Pour franchir cette gorge, différents projets furent établis. Finalement, ce furent les ingénieurs des Ponts et Chaussées qui imposèrent un pont suspendu conçu par l'ingénieur Gislard. Le viaduc est constitué de deux pylônes culminant à cent douze mètres au dessus du lit de la rivière. Ces deux pylônes servent de support aux haubans de soutien du tablier. Ces haubans sont solidement ancrés au rocher au travers de galeries d'ancrage. Le tablier central est constitué de dix éléments de onze mètres cinquante, de deux éléments de dix mètres quatre vingt-huit, d'un élément de sept mètres quarante (côté Soursac) et d'un élément de dix mètres quatre vingt dix-sept (côté Lapleau) soit une longueur de cent quarante sept mètres vingt-cinq. Le tablier, d'une largeur de cinq mètres, est situé à quatre vingt douze mètres au dessus de la rivière. La longueur totale du viaduc est de cent cinquante-huit mètres trois cent soixante-quinze .

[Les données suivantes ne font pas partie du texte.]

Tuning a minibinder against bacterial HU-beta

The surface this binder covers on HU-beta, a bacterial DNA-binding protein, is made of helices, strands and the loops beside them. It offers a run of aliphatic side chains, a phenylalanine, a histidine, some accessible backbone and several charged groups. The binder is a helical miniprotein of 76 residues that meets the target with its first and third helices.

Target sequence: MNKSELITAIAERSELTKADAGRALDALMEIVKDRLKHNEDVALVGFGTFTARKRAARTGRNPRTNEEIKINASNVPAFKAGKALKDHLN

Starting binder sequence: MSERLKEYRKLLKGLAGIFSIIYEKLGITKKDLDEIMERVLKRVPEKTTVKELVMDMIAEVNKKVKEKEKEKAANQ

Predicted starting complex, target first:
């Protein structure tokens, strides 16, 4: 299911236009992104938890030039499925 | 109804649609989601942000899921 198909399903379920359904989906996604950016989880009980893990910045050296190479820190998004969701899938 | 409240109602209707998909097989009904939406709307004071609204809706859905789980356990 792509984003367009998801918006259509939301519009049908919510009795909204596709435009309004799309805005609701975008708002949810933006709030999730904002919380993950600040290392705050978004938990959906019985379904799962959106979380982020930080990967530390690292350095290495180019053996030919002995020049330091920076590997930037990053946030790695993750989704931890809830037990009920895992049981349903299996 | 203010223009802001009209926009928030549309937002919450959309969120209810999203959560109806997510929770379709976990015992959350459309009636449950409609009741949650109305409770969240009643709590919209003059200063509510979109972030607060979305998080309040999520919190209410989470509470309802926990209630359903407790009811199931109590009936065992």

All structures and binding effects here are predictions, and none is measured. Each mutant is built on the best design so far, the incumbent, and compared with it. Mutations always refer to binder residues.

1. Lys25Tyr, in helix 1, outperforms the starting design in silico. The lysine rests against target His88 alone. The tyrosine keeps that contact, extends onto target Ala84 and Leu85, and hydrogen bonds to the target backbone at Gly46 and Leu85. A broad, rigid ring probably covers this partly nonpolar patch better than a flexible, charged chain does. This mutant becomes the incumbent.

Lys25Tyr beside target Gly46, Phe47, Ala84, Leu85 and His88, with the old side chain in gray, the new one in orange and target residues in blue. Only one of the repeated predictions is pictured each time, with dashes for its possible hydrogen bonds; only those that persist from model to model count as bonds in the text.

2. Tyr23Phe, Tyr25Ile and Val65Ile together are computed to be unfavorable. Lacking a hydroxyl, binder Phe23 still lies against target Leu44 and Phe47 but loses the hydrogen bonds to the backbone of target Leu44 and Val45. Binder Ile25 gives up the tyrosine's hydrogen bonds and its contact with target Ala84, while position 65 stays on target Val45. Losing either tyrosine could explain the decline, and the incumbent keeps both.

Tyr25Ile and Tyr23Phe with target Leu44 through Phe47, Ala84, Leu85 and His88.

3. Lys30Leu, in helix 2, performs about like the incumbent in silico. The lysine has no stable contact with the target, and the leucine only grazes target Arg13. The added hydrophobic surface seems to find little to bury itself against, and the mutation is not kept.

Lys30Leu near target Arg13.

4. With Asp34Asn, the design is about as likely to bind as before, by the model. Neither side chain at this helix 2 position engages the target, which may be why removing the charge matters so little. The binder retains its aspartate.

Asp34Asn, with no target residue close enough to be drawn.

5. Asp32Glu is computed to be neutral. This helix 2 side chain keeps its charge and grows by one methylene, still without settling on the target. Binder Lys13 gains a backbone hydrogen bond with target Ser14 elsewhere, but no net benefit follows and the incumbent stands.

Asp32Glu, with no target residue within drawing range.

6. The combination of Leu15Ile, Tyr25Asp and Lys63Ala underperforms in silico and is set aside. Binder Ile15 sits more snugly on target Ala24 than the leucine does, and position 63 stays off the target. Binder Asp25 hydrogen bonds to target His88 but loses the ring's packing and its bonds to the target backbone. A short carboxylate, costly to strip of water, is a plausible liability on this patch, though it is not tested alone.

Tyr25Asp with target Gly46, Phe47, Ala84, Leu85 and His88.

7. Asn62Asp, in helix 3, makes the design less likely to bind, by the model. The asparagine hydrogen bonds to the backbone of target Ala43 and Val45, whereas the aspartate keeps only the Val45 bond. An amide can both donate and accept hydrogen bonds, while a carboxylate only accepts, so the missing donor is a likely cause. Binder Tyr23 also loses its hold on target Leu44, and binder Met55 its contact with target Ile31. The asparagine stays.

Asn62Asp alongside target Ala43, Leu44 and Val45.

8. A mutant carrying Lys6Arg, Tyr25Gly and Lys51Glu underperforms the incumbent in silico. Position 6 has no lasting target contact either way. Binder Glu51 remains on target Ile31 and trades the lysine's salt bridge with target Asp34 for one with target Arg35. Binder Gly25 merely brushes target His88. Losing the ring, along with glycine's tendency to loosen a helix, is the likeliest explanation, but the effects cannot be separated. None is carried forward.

Le viaduc enjambant la gorge
La construction du viaduc a débuté en 1911 au lieu-dit "les Rochers Noirs" pour les habitants de Lapleau et de "Roche Taillade" pour ceux de Soursac. Il a été réalisé par l'entreprise Arnaudin de Châteauneuf-sur-Loire et a été inauguré le 11 septembre 1913 par le président Poincaré. Le viaduc est précédé, du côté de Soursac, d'un tunnel en courbe de cent vingt-trois mètres de longueur. Prévoir une lampe de poche pour sa traversée. La voie d'accès au viaduc a une longueur de quatre kilomètres trois cent soixante-quinze du côté de Lapleau et de quatre kilomètres cinq cent soixante-treize du côté de Soursac. Elle possède une déclivité maximale de 42 mm/m.

Le tablier du viaduc depuis le côté de Soursac
A partir de 1960, le chemin de fer a laissé la place à une route départementale. Cette route est actuellement désaffectée et le viaduc est fermé à toute circulation autre que piétonne. Un projet de restauration et de mise en valeur du viaduc est en cours d'étude. Entre Soursac et le viaduc, cette route traverse outre le tunnel attenant au viaduc, un deuxième tunnel d'une longueur de quarante cinq mètres. Avant ce petit tunnel subsiste un réservoir d'eau alimenté par la source d'Aussinage. Les locomotives à vapeur du transcorrézien s'y approvisionnaient en eau.
Ces photographies ont été réalisées en août 2002.
Ces informations ont été extraite du livre "Les Tramways de la Corrèze" de Jacques Maligne aux Éditions La Régordane.
Y ACCÉDER:
Si vous venez de Mauriac, prendre la D678, puis la D105 en direction du barrage de l'Aigle. Depuis le barrage, prendre la D16 vers Soursac. A la sortie de Soursac vers Lapleau, prendre la petite route à votre gauche. Laissez la voiture après le premier tunnel et continuez à pied (prendre une lampe de poche pour le franchissement du deuxième tunnel).
Si vous venez d'Egletons, prendre la D16 vers Mauriac, à la sortie de Lapleau, prendre la D89E vers le hameau de Puymejoux et de Vassejoux.